Andik Saputra alias Colopok (25), warga Desa Jingglong, Kecamatan Sutojayan, Kabupaten Blitar, kini harus meringkuk di tahanan. Pasalnya, Andik yang masuk DPO sekitar sembilan bulan itu ditangkap anggota Polres Blitar di Bandara Cilik Riwut, Palangkaraya, Kalimatan Tengah.

Kasat Reskrim Polres Blitar AKP Sodik Efendi mengatakan, penangkapan pelaku berkat kerja sama antara Resmob Polres Blitar dengan Polsek Pahandut, Polda Palangkaraya.

Pelaku ditangkap karena pada 10 Januari 2019 lalu memukul dan mengancam korban Alek Wijaya (16), warga Banjarsari, Kelurahan Kanigoro, Kecamatan Kanigoro, Kabupaten Blitar. Selain itu, pelaku  mengaku sebagai polisi. Sehingga korban tak bisa berbuat apa-apa saat handphone miliknya diambil pelaku.

“Pelaku mengaku sebagai polisi untuk memperdaya korban. Pelaku juga melakukan kekerasan terhadap korban jika dengan tuduhan bermacam macam,” kata AKP Sodik Kamis (10/10/2019).

AKP Sodik menambahkan, sebelumnya Andik merupakan residivis kasus pencurian dan pemalakan. Pada tahun 2018 pelaku mencuri laptop dan handphone dalam sebuah rumah di Sutojayan.

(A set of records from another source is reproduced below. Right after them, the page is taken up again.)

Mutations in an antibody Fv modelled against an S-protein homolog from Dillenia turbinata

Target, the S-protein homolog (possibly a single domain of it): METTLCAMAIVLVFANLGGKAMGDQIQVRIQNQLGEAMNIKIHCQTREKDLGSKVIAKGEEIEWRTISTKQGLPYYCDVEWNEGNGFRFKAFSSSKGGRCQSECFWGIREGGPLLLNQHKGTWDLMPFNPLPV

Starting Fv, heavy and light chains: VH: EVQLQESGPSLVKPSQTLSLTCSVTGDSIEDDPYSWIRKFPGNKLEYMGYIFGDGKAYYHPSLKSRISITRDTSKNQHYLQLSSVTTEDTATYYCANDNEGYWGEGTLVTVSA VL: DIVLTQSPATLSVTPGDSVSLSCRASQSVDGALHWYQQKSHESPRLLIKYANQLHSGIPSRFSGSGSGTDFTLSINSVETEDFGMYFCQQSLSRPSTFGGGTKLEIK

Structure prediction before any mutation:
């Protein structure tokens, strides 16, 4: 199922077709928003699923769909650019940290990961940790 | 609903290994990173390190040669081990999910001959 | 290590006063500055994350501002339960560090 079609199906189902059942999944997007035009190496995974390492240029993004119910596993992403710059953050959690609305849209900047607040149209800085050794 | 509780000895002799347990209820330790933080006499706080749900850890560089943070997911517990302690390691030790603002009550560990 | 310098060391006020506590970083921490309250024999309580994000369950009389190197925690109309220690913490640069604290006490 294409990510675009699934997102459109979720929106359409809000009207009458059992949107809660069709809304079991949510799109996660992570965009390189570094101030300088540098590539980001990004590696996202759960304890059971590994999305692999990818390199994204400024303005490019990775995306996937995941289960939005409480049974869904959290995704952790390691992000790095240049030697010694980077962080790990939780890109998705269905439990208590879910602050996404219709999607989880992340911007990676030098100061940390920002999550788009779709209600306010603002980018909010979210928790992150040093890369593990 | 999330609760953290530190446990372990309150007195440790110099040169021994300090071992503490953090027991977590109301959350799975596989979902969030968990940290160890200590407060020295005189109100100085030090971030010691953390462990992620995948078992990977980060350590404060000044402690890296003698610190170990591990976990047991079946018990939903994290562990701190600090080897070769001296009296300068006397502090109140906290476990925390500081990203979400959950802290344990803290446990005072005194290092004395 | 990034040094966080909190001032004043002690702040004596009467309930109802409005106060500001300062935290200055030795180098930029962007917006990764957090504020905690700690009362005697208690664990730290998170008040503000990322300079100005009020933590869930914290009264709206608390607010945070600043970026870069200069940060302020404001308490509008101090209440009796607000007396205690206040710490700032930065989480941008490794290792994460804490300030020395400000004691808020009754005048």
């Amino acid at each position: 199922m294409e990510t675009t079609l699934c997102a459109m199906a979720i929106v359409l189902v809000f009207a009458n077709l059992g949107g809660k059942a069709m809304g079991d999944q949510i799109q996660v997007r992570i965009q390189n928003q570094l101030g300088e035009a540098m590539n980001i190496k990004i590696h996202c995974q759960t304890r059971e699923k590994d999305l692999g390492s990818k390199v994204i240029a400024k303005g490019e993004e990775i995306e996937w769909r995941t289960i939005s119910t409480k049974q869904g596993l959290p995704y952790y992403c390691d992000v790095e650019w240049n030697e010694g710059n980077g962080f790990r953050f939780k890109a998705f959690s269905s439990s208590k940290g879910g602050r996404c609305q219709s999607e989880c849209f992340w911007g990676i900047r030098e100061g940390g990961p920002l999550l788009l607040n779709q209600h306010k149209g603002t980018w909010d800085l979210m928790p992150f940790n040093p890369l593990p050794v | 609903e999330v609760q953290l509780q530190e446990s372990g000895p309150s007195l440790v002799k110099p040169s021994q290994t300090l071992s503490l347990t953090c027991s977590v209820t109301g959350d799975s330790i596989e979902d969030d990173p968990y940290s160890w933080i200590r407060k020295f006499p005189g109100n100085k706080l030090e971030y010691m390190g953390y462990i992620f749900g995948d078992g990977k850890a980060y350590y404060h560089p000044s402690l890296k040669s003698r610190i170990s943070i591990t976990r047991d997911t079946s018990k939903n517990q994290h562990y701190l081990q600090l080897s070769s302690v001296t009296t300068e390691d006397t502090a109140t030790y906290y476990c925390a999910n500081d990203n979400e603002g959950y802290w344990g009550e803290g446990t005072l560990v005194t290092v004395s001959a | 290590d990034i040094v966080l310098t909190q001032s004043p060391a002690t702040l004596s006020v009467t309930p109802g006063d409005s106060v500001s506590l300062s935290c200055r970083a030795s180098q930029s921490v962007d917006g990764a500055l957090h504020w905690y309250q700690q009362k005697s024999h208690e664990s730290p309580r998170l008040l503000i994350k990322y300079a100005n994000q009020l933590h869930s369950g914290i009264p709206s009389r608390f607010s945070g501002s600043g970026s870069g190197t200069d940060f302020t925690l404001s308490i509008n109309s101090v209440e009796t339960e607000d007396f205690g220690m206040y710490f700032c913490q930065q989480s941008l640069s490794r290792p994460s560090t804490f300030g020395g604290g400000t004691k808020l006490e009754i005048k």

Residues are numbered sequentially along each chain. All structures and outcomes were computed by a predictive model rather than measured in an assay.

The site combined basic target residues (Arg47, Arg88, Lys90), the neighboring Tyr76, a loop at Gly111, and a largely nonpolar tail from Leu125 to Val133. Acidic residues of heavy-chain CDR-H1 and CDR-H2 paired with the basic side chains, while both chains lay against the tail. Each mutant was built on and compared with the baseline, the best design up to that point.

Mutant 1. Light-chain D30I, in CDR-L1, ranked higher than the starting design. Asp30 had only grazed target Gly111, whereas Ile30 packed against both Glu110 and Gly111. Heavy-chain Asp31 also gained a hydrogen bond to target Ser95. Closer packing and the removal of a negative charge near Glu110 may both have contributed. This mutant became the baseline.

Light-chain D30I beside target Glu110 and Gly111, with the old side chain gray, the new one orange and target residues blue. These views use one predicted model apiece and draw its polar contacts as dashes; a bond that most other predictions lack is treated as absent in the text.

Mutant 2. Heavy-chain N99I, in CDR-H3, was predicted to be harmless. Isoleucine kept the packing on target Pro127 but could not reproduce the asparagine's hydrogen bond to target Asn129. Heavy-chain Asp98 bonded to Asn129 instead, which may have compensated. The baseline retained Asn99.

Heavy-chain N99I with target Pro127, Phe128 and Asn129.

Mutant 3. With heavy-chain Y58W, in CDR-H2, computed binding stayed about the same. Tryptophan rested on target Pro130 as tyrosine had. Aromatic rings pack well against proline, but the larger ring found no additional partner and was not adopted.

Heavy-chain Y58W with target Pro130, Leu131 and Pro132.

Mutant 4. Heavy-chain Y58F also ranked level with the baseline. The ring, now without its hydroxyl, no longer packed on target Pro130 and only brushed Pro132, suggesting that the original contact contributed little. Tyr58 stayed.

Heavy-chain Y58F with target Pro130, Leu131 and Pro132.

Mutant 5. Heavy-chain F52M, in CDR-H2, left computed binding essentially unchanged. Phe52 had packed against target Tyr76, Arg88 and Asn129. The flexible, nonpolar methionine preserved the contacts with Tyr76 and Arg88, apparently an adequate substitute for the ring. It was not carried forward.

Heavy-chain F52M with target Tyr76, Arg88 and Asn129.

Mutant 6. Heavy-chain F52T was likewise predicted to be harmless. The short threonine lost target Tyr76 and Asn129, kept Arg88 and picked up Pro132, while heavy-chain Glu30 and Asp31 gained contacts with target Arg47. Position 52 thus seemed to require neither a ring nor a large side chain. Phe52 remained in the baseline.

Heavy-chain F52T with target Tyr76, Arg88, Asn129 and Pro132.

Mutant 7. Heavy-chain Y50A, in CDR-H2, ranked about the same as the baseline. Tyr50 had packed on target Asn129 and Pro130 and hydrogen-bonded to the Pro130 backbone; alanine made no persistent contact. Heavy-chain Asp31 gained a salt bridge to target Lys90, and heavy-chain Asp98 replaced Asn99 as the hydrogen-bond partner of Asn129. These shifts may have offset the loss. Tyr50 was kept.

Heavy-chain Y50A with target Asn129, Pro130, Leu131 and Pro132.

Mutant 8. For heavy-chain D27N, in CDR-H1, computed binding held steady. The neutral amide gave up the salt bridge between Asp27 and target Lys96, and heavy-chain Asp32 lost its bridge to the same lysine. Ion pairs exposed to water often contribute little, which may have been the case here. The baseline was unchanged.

Dikatakan, pelaku sudah sering keluar masuk penjara dengan kasus yang sama. Dari tangan pelaku, petugas berhasil mengamankan sebuah dosbook handphone, satu unit sepedah motor Yamaha Vixion. “Kini pelaku diamankan di Mapolres Blitar guna penyidikan lebih lanjut,” pungkasnya.